The tremors still subsided when Will put his fingers to a task. Such as flipping a silver shilling older than Annie. Mayhap as old as John Shakespeare: turning it in his fingers, over and over again, Will could just see the shadow of a hawk-nosed face when the light fell against it right. The shadow of Henry the Eighth, father of Elizabeth, founder of the English Protestant Church. And author of all my troubles,Will thought, laying the coin on the table beside the inkwell. He spread his pages across the desk and recut a quill, nicking his finger on the knife when his right hand trembled. He thrust the knife into the tabletop and his left middle finger between his lips. Damn it to Hell.

“Now there’s a scene from Faustus,” an amused voice said from the corner. “Writing our plays in blood now, are we? That should be some sorcery.”

Will pulled his bloody finger from his mouth and raised his eyes to the mirror. Kit lounged beside the fireplace, one elbow on the mantel, his left hand steering the hilt of a rapier.

“You could have announced yourself.”

“I was waiting for you to set down the knife,” Kit said dryly. He straightened and came forward, producing a kerchief from his sleeve. “So you wouldn’t cut yourself. Let me see.”

Will held out his left hand, picking up his pen with the right one to conceal its tremors. “Tis just a scratch.”

“Not so deep as a well, nor so wide as a church door? But deep enough, Will. Ah, you’ve missed the tendons and the bone. Good. It shouldn’t bleed longer than half an hour. Morgan would say to wash it with soap.”

“Lye soap?”

“Aye, and it might be wise. She saved my face from taint that way. Is there water in the ewer?”

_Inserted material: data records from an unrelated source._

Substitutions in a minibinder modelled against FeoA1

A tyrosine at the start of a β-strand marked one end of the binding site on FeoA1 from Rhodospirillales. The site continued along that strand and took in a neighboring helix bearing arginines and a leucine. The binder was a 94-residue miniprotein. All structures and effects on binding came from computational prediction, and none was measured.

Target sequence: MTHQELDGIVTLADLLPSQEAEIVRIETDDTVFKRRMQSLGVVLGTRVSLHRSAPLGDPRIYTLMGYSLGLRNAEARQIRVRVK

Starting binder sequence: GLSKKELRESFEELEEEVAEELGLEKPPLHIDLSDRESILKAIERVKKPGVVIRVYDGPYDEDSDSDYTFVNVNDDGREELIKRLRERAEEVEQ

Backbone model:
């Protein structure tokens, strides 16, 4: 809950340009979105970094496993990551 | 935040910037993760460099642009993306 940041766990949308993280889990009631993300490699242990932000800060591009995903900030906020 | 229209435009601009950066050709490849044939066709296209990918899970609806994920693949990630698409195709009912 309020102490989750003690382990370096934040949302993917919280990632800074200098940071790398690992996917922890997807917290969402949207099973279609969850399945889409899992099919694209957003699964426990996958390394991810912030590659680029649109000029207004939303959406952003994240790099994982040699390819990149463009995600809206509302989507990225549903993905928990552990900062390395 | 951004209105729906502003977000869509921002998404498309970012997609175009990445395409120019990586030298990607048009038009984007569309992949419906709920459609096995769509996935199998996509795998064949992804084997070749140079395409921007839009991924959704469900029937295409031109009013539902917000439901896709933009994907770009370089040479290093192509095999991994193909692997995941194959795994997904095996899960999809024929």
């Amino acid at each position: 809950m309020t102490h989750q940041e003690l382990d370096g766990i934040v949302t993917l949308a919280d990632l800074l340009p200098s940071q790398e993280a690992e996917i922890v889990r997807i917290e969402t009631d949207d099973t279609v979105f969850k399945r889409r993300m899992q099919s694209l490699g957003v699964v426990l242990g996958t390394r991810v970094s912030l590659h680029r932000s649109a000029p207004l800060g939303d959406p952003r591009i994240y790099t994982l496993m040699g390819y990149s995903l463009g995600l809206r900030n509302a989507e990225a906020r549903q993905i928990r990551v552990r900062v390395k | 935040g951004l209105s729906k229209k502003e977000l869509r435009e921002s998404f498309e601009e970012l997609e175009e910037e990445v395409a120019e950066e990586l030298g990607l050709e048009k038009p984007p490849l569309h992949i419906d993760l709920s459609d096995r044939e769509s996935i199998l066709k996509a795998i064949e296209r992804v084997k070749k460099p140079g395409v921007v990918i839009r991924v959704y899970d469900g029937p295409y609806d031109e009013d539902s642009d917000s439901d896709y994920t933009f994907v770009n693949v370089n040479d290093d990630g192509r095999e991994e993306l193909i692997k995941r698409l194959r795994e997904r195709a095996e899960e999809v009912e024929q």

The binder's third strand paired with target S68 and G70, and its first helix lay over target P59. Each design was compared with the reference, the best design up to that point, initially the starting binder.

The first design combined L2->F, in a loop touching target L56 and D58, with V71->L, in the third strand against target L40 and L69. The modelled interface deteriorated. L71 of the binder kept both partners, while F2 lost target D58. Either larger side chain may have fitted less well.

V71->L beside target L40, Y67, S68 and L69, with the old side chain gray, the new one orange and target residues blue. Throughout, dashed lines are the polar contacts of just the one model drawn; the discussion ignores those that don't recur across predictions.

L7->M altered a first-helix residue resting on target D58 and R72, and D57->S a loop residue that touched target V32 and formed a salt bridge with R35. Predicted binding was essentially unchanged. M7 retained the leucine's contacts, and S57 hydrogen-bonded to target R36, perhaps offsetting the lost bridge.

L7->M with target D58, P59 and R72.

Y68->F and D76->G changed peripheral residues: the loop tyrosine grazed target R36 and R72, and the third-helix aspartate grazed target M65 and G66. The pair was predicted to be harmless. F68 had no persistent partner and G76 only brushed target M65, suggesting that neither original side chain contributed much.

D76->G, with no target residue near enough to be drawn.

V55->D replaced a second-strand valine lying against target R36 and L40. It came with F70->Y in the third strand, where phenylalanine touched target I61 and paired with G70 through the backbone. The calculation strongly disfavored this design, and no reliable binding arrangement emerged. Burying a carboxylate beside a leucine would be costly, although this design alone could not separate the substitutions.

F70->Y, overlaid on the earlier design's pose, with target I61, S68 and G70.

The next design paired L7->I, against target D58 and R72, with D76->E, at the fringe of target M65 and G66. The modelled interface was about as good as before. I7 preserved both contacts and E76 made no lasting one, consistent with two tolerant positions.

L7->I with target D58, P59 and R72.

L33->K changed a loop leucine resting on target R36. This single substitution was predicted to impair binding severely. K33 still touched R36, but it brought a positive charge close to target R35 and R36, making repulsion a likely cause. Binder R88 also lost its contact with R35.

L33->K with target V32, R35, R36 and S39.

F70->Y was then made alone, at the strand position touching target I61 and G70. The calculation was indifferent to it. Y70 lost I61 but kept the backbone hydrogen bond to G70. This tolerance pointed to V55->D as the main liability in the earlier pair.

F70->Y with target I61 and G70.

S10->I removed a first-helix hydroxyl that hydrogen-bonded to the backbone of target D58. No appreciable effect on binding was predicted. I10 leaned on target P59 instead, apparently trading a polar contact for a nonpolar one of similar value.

“Some.” Bemused, Will suffered himself to be led to his bedroom and fussed over. He gasped when Kit scrubbed the wound, then pressed the edges of the cut tight and bound his first and middle fingers together with the kerchief to hold them closed and sop the oozing blood.

“Who is Morgan?”

Deftly, Kit tightened the bulky bandage. He gave Will’s hand a squeeze andlet it go. “My mistress in Faerie. A sorceress. That will bleed less if you hold it up.”

“Morgan?”

“Yes.” The sidelong glance. Kit’s face was pale, and Will thought if he touched his friend’s cheek it would be cool. “That Morgana. Will, about your letter.”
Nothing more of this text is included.